=== Section Start ===
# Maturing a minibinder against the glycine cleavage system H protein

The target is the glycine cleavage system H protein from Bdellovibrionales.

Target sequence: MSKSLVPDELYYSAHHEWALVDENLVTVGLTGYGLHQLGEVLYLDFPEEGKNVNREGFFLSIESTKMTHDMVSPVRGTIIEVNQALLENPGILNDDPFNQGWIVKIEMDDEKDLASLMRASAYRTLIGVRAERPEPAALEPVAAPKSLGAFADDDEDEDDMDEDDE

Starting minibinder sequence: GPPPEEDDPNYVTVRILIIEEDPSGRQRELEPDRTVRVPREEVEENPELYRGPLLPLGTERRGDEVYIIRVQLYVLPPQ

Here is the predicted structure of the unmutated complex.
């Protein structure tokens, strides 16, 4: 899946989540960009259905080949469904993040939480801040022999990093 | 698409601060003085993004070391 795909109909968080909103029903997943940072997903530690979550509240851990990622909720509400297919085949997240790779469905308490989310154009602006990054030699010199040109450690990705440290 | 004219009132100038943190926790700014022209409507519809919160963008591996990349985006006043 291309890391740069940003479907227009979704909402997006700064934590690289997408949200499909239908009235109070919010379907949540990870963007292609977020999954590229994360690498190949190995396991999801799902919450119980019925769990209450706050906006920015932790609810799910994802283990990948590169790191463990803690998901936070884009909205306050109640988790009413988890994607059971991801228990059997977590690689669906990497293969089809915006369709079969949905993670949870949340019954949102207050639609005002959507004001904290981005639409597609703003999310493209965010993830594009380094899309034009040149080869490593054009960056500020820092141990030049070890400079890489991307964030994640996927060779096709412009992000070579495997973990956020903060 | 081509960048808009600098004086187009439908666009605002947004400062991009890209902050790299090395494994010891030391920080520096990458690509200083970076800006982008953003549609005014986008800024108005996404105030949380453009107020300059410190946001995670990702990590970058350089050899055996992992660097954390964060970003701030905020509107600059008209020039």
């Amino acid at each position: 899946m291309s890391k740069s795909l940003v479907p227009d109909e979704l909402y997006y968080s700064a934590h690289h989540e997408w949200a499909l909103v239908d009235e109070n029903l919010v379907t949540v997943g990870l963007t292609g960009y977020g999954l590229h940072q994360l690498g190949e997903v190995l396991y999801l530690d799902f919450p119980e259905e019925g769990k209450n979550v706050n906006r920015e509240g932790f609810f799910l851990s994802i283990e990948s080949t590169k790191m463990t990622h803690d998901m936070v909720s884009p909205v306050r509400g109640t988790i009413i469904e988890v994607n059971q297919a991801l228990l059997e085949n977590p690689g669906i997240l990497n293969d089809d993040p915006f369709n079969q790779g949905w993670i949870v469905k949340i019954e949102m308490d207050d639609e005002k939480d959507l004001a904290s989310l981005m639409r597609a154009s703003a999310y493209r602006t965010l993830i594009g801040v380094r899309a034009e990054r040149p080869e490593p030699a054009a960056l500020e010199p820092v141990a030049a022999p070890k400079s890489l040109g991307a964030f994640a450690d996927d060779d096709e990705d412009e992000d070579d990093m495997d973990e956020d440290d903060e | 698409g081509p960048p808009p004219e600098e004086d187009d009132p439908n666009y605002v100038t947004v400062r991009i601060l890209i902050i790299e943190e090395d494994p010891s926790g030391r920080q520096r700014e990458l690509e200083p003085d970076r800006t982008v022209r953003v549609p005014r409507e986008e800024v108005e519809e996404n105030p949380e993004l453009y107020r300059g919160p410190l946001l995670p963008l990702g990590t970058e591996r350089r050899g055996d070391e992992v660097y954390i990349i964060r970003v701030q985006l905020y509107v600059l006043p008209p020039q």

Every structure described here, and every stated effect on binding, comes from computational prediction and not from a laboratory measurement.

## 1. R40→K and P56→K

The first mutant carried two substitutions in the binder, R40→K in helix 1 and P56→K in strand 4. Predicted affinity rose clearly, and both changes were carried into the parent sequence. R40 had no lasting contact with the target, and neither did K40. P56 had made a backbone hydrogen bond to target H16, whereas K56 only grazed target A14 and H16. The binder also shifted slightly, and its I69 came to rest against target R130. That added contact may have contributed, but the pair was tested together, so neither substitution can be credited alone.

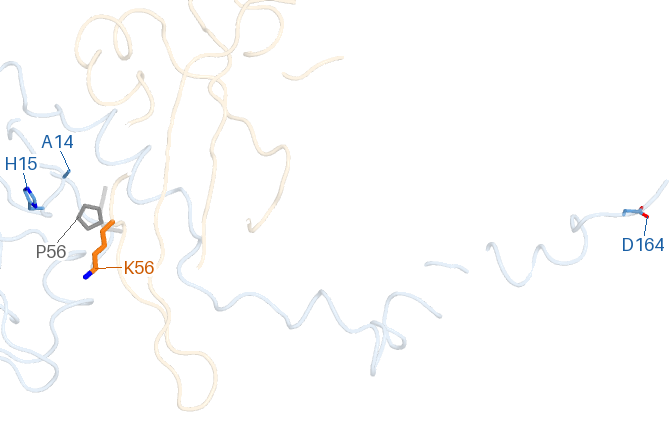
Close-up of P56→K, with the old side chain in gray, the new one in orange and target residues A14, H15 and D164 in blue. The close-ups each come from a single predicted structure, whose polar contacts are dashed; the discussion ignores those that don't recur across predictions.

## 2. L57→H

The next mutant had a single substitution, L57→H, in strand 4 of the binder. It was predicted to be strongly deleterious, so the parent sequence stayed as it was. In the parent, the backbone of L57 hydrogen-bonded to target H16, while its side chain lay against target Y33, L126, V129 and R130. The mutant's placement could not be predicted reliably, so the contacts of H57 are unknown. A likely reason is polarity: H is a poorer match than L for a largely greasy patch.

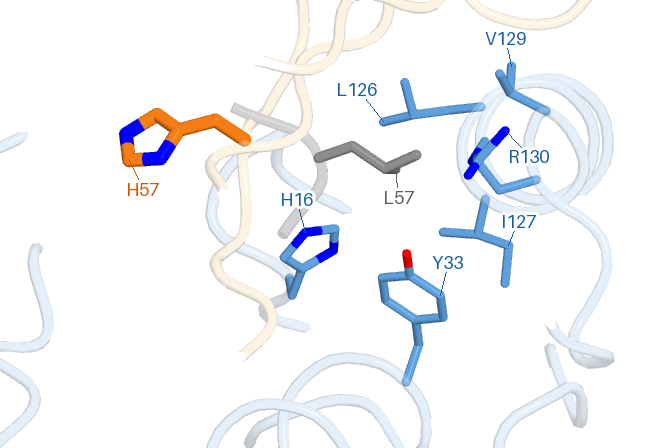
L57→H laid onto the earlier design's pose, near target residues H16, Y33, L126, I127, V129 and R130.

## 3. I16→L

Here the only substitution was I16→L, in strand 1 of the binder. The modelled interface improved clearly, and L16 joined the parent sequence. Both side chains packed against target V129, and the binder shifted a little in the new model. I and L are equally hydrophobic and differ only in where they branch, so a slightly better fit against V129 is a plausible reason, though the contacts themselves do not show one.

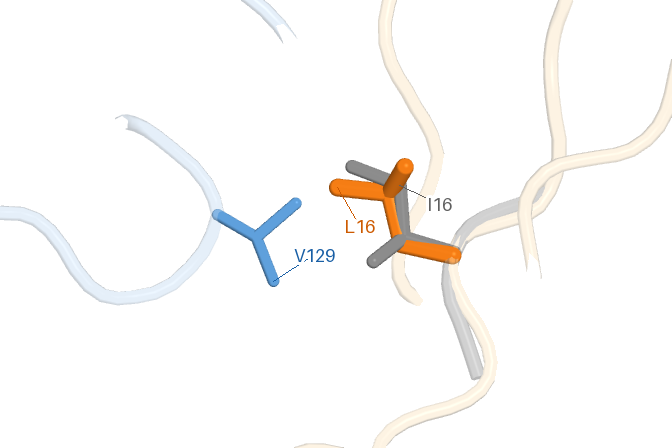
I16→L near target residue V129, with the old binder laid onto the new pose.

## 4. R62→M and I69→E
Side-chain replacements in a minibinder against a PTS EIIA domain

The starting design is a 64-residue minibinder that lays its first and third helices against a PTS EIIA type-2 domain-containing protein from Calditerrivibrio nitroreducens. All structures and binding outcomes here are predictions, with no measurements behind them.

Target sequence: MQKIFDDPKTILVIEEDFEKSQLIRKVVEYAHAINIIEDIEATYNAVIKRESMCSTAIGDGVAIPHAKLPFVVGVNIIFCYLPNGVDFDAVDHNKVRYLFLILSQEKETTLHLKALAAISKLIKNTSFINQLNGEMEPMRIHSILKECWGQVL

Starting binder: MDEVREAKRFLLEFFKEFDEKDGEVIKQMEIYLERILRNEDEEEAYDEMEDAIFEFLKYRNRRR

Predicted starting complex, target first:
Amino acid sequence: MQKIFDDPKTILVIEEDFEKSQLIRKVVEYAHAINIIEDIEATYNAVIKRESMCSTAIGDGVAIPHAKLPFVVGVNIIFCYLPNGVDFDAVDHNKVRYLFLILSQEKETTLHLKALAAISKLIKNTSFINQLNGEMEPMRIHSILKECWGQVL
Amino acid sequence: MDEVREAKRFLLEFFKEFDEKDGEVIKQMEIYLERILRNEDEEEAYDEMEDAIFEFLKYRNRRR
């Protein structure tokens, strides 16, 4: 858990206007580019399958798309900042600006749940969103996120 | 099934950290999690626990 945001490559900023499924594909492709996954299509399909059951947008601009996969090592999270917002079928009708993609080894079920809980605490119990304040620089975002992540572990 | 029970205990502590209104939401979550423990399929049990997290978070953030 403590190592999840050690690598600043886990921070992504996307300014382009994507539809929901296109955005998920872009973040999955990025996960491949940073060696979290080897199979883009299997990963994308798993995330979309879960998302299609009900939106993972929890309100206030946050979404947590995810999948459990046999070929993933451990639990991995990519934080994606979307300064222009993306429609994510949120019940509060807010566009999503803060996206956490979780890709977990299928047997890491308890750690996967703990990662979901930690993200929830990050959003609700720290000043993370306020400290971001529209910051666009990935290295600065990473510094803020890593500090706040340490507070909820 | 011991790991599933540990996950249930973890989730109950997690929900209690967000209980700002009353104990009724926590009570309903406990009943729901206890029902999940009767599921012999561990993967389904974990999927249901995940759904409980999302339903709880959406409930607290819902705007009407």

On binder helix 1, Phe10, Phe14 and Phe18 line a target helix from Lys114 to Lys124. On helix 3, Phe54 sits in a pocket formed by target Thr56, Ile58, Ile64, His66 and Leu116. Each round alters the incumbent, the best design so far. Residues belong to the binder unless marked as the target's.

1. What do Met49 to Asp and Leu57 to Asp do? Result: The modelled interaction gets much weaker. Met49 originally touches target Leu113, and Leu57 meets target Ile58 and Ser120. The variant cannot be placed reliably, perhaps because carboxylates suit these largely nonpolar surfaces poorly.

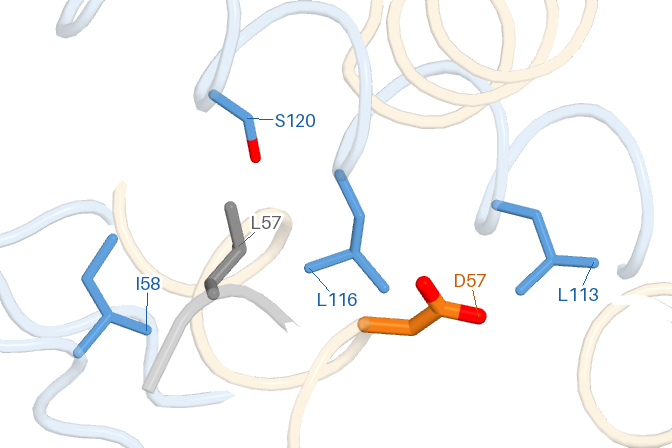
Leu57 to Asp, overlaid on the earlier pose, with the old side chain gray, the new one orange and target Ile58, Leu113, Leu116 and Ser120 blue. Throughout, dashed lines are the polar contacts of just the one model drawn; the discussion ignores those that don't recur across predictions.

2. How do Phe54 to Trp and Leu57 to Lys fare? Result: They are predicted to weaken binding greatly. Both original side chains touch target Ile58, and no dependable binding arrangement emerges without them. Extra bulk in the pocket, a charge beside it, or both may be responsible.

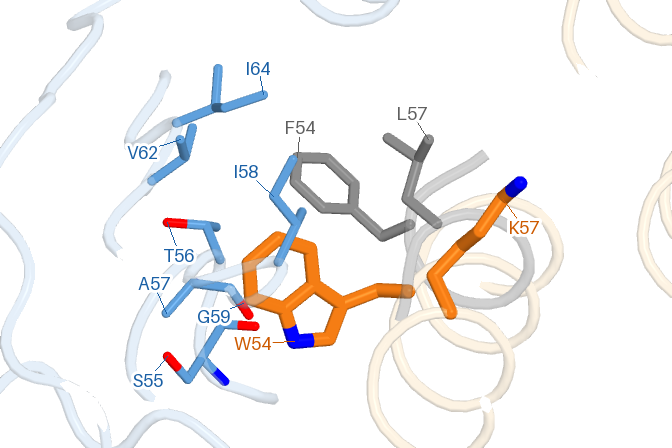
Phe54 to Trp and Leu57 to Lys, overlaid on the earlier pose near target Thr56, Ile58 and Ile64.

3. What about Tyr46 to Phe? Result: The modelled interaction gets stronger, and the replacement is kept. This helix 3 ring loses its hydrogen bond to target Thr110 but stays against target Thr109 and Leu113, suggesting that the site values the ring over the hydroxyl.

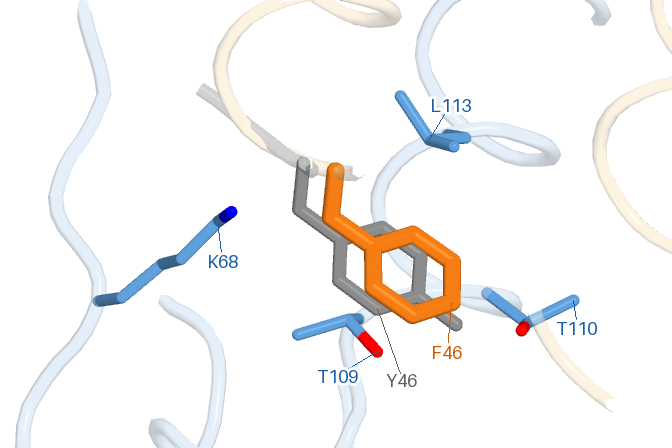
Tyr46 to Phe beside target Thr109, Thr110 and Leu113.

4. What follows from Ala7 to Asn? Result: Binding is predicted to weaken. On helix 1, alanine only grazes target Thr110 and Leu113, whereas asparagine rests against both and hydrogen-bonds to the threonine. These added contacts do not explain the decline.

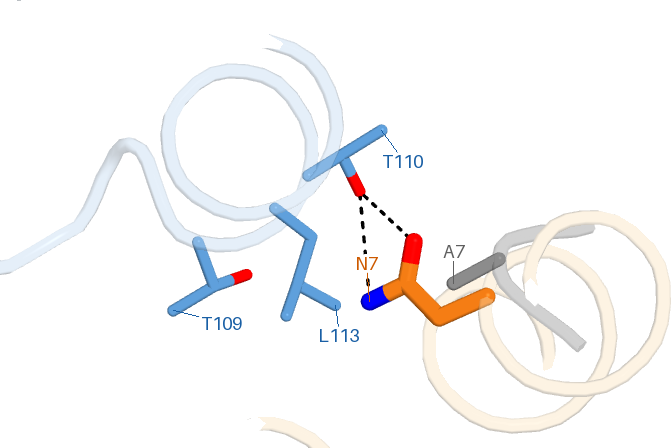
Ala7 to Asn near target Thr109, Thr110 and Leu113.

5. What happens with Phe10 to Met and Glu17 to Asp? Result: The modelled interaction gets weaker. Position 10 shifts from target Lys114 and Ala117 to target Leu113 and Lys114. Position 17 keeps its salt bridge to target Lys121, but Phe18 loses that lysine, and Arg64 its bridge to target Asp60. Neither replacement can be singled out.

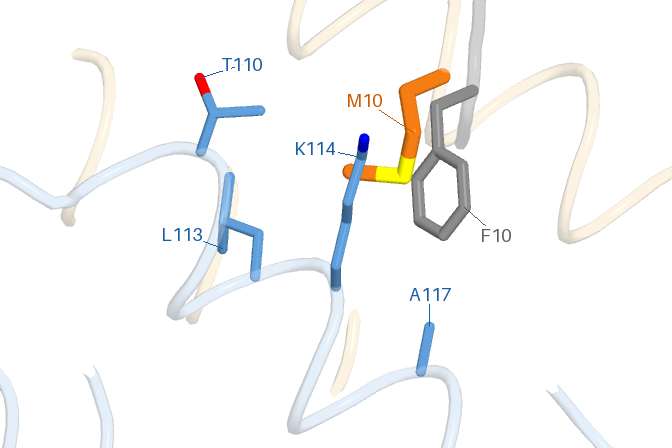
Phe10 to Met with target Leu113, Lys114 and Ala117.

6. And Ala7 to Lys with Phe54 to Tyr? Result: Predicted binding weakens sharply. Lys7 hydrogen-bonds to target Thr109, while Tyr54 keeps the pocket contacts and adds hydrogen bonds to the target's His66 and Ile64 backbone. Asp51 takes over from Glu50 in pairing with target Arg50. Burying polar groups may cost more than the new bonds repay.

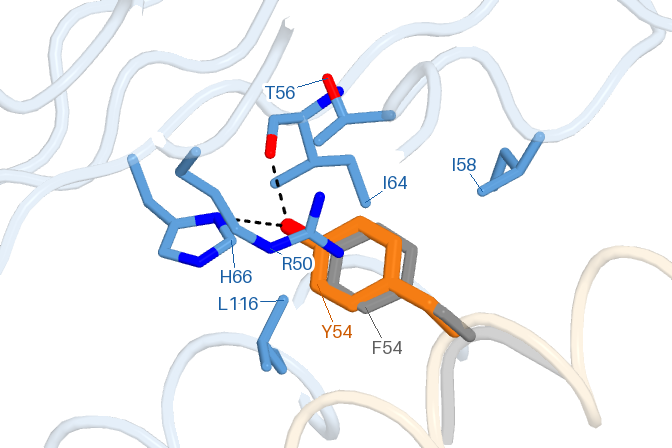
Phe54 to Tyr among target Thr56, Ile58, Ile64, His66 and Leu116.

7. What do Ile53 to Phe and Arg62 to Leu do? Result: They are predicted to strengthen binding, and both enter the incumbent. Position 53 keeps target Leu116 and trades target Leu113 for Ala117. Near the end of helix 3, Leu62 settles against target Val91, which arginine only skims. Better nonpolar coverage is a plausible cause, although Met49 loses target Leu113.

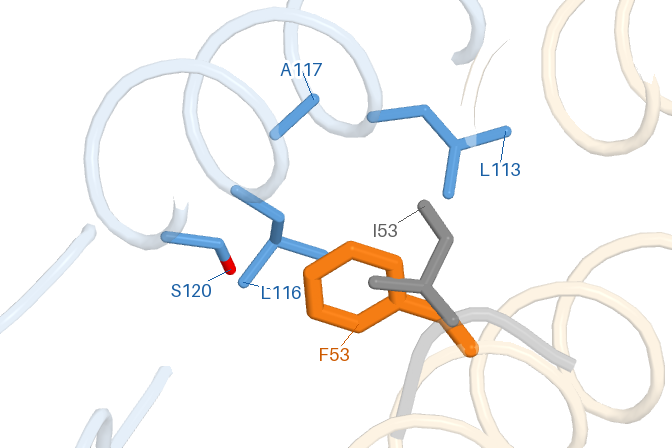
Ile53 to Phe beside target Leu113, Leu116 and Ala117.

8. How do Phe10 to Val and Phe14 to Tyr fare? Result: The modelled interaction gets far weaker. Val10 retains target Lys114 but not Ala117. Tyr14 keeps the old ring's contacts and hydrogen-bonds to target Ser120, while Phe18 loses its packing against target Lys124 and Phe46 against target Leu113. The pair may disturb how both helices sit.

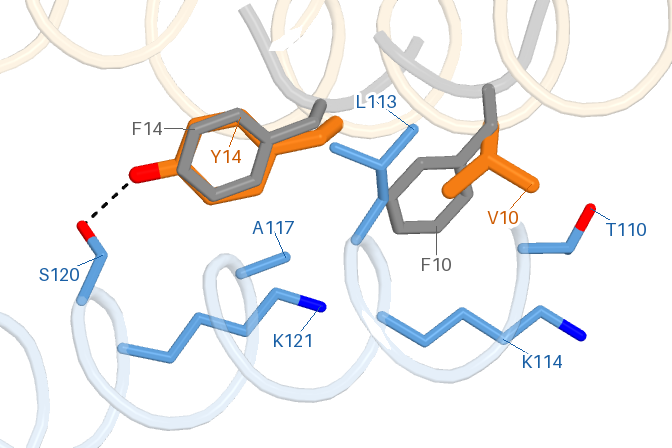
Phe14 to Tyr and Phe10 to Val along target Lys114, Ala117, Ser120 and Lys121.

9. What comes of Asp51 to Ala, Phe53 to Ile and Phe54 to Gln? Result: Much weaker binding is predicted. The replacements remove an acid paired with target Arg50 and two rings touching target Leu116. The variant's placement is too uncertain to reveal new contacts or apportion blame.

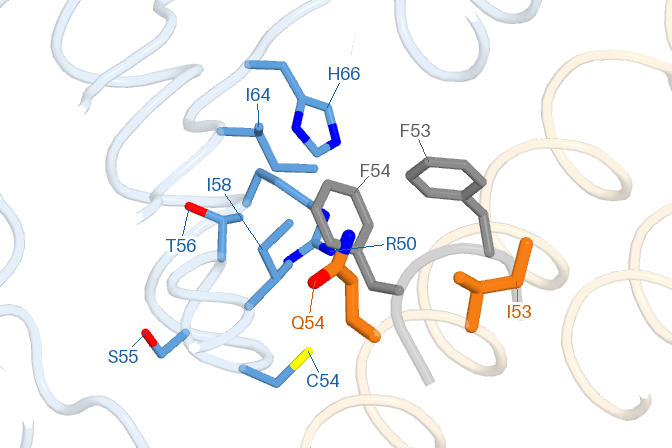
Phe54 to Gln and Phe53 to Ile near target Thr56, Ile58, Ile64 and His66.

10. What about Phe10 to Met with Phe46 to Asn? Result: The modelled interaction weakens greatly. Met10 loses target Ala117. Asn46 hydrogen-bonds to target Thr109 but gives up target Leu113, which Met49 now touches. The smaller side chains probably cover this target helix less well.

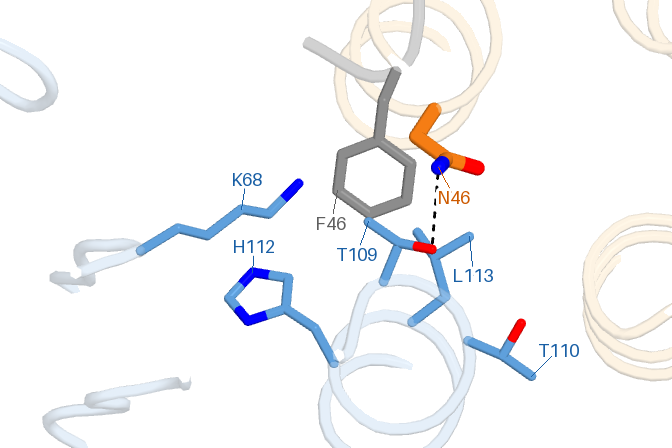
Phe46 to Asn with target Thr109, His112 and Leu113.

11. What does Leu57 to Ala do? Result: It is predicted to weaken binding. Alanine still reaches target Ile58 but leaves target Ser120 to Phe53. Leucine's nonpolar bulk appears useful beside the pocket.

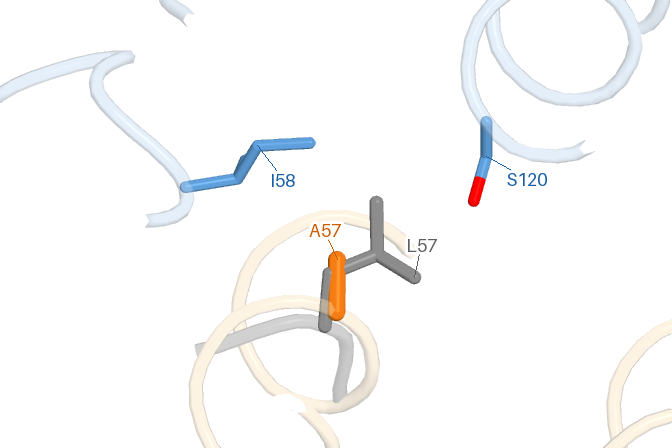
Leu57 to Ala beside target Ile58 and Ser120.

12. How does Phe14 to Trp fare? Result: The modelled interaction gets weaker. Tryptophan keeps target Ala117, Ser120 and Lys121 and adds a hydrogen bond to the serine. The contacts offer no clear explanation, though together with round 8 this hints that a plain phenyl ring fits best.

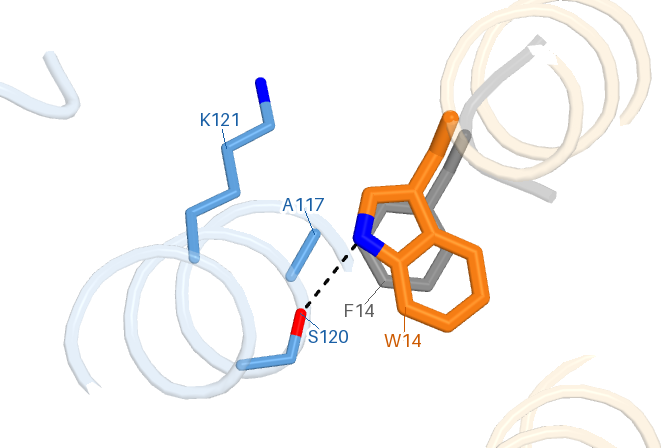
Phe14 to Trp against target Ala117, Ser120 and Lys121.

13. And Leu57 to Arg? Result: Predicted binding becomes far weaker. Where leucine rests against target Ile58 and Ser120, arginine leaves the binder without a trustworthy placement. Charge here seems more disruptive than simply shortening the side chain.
=== Section End ===
#### [WHAT THIS TASK INVOLVES]
Copy out each line of the records above that includes "MDEVREAKRFLLEFFKEFDEKDGEVIKQMEIYLERILRNEDEEEAYDEMEDAIFEFLKYRNRRR".

#### [RESPONSE AREA]
Starting binder: MDEVREAKRFLLEFFKEFDEKDGEVIKQMEIYLERILRNEDEEEAYDEMEDAIFEFLKYRNRRR
Amino acid sequence: MDEVREAKRFLLEFFKEFDEKDGEVIKQMEIYLERILRNEDEEEAYDEMEDAIFEFLKYRNRRR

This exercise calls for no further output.